Instructions for the task:
Which of the lines in the data mention the string "packed"? List them all.
───── Data in this exercise
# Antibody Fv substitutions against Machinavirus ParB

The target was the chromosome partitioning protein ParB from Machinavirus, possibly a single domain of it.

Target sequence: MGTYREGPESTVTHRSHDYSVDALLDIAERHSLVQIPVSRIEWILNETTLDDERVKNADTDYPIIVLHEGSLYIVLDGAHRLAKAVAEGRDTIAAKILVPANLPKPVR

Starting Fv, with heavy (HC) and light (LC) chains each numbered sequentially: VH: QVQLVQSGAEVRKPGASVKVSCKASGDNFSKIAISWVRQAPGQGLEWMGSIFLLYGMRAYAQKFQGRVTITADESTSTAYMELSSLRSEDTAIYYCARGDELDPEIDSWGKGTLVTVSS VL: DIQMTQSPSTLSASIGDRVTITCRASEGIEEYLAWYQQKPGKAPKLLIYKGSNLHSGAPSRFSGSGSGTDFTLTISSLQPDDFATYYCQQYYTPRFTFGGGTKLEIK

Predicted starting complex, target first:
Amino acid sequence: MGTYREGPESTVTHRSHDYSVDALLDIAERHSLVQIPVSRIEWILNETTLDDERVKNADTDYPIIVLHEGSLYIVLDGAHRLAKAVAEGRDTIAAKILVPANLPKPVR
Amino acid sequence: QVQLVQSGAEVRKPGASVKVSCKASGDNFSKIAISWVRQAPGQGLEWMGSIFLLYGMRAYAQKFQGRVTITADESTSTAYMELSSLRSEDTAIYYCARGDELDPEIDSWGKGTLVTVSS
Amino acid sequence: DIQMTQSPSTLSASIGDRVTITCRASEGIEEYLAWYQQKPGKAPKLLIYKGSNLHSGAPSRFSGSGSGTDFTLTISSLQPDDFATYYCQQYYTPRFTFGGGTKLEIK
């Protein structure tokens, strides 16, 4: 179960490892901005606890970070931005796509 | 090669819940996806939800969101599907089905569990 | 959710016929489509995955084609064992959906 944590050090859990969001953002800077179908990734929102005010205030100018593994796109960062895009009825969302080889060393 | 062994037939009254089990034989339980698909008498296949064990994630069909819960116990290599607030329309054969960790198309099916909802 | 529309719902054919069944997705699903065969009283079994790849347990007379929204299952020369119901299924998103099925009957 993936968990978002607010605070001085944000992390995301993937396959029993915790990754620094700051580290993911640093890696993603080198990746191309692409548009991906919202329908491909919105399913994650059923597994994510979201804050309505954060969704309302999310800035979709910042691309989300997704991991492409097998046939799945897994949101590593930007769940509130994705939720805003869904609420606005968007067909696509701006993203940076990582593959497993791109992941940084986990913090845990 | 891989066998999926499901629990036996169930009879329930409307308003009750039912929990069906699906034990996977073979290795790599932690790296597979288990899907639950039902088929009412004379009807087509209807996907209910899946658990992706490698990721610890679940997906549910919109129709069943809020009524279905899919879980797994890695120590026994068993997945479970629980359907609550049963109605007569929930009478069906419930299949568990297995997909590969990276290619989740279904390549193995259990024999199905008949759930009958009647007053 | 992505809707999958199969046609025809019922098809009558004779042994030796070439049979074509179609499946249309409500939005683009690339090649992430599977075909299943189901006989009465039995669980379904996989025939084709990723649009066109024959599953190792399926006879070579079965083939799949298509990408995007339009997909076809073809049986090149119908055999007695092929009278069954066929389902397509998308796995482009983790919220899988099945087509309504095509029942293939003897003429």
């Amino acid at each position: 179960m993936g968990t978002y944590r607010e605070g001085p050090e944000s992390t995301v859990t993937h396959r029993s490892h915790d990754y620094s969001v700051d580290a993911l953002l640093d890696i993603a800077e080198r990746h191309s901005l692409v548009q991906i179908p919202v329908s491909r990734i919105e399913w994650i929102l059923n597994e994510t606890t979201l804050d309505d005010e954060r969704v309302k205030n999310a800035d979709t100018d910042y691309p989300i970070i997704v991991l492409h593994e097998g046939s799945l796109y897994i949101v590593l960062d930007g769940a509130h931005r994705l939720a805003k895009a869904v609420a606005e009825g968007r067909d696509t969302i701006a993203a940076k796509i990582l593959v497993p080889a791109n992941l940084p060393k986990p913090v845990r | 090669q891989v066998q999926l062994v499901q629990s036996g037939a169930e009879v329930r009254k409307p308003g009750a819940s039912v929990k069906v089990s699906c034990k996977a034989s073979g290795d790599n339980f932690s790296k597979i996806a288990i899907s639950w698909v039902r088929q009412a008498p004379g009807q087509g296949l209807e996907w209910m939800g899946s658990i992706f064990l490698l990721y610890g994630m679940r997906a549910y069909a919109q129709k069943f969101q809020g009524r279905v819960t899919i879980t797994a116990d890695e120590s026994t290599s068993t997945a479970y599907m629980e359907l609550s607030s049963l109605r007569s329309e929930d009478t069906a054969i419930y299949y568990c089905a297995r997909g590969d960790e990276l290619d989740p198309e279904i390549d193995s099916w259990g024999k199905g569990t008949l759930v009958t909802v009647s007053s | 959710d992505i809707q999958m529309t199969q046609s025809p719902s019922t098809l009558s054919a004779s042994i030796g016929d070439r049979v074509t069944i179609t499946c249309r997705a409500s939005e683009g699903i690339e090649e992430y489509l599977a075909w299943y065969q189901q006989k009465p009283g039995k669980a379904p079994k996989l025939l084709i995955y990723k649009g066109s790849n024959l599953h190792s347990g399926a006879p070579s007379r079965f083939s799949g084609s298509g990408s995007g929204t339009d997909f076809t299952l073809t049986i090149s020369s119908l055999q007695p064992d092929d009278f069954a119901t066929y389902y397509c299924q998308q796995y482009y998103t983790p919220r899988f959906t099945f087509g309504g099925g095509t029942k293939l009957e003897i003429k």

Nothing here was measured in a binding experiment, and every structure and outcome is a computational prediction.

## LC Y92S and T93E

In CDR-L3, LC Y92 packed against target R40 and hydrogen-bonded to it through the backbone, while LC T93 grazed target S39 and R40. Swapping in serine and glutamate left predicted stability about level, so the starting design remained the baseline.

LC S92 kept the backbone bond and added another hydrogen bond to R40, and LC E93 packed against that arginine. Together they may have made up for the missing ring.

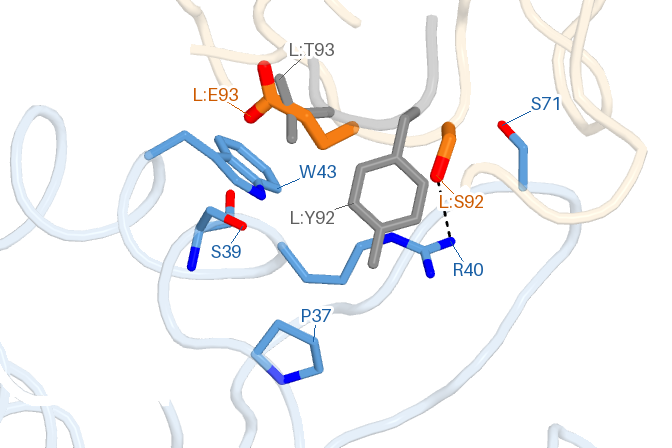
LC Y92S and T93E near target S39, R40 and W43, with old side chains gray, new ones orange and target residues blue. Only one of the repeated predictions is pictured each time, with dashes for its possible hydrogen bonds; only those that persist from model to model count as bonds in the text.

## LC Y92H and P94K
──────────
Expected answer:
In CDR-L3, LC Y92 packed against target R40 and hydrogen-bonded to it through the backbone, while LC T93 grazed target S39 and R40. Swapping in serine and glutamate left predicted stability about level, so the starting design remained the baseline.
LC S92 kept the backbone bond and added another hydrogen bond to R40, and LC E93 packed against that arginine. Together they may have made up for the missing ring.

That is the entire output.